CS is useful when observing pulsars that are highly scattered by the ionized interstellar medium (IISM). Density variations in the IISM diffract pulsar signals at radio frequencies, scattering rays into an observer’s line of sight that would not otherwise intersect with the Earth. The differing path lengths upon which these signals travel causes them to arrive at Earth with different phases, leading to constructive and destructive interference known as scintillation. The resulting interference pattern varies with time and frequency leading to increases in flux density that are localized over a characteristic scintillation bandwidth, \(\Delta \nu_{\rm scint}\), and timescale, \(t_{\rm scint}\). Multi-path propagation also causes pulsed emission to arrive at the Earth with varying time delays that are functionally described as a one-sided exponential that decays by \(1/e\) over a scattering timescale, \(\tau_{\rm s}\). The relationship between the scattering timescale and scintillation bandwidth is given by

\[\Delta \nu_{\rm scint} \tau_{\rm s} = 2 \pi C_1\]

where C1 is a constant of proportionality related to the geometry of density variations in the IISM. For a uniform electron density model with a Kolmogorov turbulence spectrum \(C_1\) = 1.16, while for a thin-screen density model and Kolmogorov spectrum \(C_1\) = 0.957.

Within pulsar astronomy a measurement of pulse flux density as a function of time and frequency (i.e. an observation of the diffractive interference pattern) is known as a dynamic spectrum, and such a measurement encodes a wealth of information about the IISM. Specifically, measurement of the scintillation bandwidth can be used to estimate the scattering delay up to the value of \(C_1\). Furthermore, a 2-D Fourier transform of the dynamic spectrum, known as a secondary spectrum, often reveals parabolic arcs and inverted parabolic arclets which are related to the distance to the scattering screens. The secondary spectrum is thus a valuable probe of the geometry of the IISM.

While scattering is useful for studying the IISM, it serves as a nuisance term for high-precision pulsar timing. Scattering delays bias measurements of pulse times of arrival (TOAs), and epoch-to-epoch changes in ts are a source of stochastic red noise in pulsar timing models. The influence of nanohertz-frequency gravitational waves (GWs) also manifests as a stochastic red noise process, so unmodeled scattering delays decrease pulsar timing array sensitivity to GWs.
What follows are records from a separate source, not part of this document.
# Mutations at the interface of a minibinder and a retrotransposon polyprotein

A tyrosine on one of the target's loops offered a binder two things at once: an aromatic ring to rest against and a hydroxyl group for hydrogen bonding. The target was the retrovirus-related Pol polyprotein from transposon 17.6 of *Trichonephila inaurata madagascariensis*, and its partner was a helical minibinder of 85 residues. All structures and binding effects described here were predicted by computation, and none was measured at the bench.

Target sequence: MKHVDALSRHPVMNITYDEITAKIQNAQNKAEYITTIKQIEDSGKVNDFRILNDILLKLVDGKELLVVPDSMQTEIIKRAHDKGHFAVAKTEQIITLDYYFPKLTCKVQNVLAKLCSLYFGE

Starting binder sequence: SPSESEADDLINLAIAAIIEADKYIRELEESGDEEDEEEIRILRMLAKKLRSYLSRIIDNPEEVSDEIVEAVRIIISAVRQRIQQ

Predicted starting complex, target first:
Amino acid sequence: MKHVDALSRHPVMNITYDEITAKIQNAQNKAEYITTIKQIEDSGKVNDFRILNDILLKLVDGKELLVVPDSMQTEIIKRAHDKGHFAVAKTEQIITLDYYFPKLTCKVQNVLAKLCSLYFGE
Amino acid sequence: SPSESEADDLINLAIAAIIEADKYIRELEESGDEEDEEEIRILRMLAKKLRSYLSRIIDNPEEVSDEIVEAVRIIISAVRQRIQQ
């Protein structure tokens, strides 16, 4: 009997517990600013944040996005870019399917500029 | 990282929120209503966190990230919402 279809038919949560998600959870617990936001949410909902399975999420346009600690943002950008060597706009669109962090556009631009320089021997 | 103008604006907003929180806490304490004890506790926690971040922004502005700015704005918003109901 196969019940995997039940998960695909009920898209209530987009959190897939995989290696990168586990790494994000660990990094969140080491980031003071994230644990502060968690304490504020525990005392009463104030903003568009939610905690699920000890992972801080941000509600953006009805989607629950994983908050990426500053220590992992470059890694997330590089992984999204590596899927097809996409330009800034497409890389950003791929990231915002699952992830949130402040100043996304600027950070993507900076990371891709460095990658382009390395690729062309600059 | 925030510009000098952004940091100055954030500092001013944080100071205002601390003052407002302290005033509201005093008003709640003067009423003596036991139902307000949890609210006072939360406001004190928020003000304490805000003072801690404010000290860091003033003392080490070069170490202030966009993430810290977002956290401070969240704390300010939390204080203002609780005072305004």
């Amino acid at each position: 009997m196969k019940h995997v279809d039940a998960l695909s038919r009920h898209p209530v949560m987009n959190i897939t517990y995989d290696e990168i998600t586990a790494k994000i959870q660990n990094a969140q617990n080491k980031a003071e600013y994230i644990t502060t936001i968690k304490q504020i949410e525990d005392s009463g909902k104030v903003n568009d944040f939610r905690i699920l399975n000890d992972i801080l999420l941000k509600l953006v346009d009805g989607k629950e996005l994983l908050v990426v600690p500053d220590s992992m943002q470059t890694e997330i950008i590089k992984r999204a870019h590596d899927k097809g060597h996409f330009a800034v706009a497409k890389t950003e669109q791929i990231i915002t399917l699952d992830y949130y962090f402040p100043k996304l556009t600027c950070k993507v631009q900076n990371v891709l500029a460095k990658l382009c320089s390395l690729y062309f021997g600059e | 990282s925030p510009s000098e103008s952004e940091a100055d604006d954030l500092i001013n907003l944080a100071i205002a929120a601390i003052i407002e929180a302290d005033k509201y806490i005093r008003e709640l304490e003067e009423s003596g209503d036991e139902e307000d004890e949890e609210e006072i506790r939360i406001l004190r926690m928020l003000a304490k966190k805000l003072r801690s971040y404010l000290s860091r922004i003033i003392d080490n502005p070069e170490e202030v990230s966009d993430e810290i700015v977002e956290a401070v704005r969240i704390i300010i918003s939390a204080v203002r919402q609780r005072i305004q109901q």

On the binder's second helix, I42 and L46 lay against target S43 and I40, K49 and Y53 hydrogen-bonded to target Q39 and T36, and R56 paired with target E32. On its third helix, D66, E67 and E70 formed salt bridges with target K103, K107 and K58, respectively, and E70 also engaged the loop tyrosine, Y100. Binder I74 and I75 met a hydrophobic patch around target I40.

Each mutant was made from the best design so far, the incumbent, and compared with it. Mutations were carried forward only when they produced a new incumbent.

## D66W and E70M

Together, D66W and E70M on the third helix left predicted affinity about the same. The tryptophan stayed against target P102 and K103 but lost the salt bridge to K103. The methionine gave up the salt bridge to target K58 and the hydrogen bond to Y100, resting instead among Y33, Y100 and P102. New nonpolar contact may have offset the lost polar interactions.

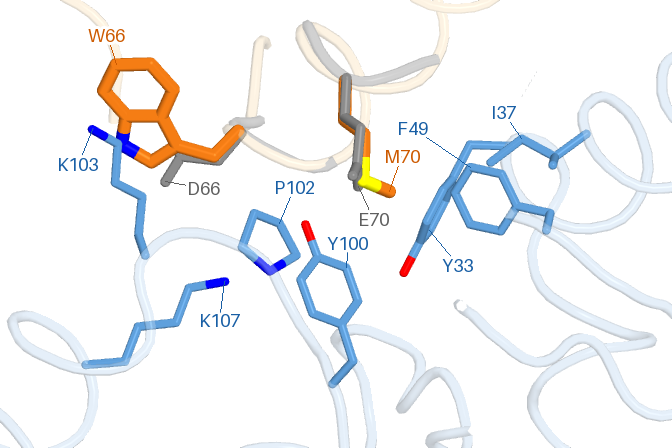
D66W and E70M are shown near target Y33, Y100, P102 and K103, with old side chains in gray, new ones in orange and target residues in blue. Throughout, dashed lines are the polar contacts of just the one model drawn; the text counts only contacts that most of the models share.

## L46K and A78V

Scattering delays can be estimated by measuring \(\Delta \nu_{\rm scint}\) from dynamic spectra (which, as previously mentioned, are also useful for studying the IISM). However, very highly scatted pulsars may have \(\Delta \nu_{\rm scint}\) that are too narrow to resolve with traditional techniques. Thus CS may be useful for resolving scintles in highly scattered pulsars.
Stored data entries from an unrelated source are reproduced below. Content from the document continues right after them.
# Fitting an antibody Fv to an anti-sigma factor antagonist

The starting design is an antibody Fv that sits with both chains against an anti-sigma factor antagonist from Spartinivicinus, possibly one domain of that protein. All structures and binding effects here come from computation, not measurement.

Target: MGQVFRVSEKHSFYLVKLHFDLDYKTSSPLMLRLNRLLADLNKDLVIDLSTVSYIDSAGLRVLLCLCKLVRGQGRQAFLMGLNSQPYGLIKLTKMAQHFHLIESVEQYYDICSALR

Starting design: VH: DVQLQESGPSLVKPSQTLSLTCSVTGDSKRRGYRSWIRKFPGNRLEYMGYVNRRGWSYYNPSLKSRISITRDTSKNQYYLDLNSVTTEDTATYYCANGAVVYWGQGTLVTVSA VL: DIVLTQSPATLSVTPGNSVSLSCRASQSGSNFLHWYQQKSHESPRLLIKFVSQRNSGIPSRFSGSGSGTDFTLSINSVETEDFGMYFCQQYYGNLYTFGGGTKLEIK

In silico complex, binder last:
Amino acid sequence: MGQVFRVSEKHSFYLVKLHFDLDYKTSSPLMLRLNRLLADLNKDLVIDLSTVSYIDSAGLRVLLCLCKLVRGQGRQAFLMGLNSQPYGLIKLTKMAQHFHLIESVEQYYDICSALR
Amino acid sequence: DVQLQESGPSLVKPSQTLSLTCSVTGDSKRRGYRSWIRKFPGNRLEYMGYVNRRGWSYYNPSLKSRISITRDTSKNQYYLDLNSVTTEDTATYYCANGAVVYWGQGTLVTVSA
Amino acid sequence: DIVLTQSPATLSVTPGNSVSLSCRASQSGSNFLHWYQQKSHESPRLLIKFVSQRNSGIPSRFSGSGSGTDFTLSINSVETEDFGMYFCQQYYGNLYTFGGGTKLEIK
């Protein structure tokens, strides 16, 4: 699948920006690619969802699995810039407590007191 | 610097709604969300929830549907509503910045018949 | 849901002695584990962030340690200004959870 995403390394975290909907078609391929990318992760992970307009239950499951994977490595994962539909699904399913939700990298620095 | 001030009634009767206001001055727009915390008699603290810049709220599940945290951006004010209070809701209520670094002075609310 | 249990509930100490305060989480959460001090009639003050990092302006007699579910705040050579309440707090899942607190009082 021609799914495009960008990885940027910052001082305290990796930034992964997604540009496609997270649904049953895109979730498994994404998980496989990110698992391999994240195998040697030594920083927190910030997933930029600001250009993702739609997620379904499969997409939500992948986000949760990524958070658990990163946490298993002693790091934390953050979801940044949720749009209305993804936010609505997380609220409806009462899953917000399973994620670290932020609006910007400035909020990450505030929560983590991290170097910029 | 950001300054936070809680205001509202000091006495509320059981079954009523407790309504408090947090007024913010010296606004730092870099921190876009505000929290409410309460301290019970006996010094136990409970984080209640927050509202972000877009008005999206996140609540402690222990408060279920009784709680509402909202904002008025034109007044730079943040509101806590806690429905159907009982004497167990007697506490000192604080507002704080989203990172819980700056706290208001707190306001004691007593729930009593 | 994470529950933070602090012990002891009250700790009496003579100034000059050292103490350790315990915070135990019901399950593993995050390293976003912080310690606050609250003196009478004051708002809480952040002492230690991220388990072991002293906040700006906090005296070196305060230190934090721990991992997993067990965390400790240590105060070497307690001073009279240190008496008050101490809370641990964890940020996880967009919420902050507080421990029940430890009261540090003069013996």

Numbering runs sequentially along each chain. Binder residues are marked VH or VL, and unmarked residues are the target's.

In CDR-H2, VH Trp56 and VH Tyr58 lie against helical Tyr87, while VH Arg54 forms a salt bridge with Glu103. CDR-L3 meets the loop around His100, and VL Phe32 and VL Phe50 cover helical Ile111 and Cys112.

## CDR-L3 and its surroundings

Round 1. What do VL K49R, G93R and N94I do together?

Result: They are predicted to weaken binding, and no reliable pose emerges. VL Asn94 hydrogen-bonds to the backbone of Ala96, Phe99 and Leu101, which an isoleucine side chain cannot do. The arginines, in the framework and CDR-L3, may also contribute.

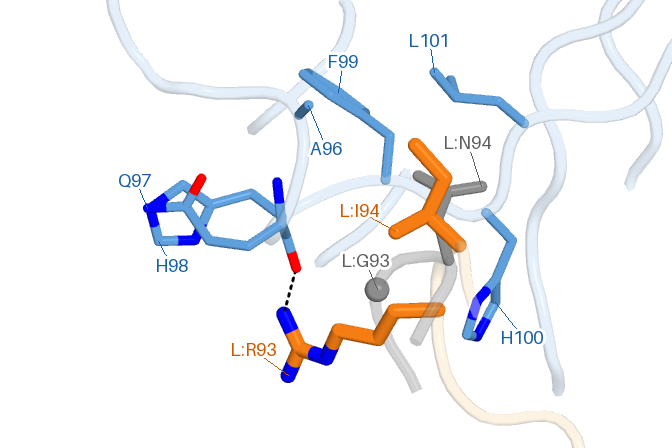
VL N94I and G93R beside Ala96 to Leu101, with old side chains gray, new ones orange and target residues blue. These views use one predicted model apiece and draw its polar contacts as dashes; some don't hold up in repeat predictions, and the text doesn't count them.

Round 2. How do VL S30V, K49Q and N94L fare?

This has several benefits. First, it may be possible to measure \(\Delta \nu_{\rm scint}\), and thus estimate \(\tau_{\rm s}\), while maintaining adequate pulse phase resolution for high-precision pulsar timing. Second, measuring the average phase slope of the cyclic spectrum provides another measure of the total time delay that a pulsar signal experiences. Finally, under certain conditions it may be possible to measure the impulse response function (IRF) of the IISM, and to thus measure ts directly.

The GBT Cyclic Spectroscopy Backend#

CS is computationally demanding and its use was historically limited to special instruments. GBO now offers an observatory-supported CS backend that operates in close-to-real time and that is controlled using the standard GBT observing interface (Astrid). It operates in parallel with VEGAS, producing traditional data products and periodic spectra (which are related to the cylclic spectrum via a Fourier transform).

The Cyclic Spectroscopy reference section contains detailed technical information on the CS backend.

The How-to guide on Cyclic Spectroscopy Observations of a Pulsar contains detailed instructions on how to obtain the cyclic spectrum of known pulsars.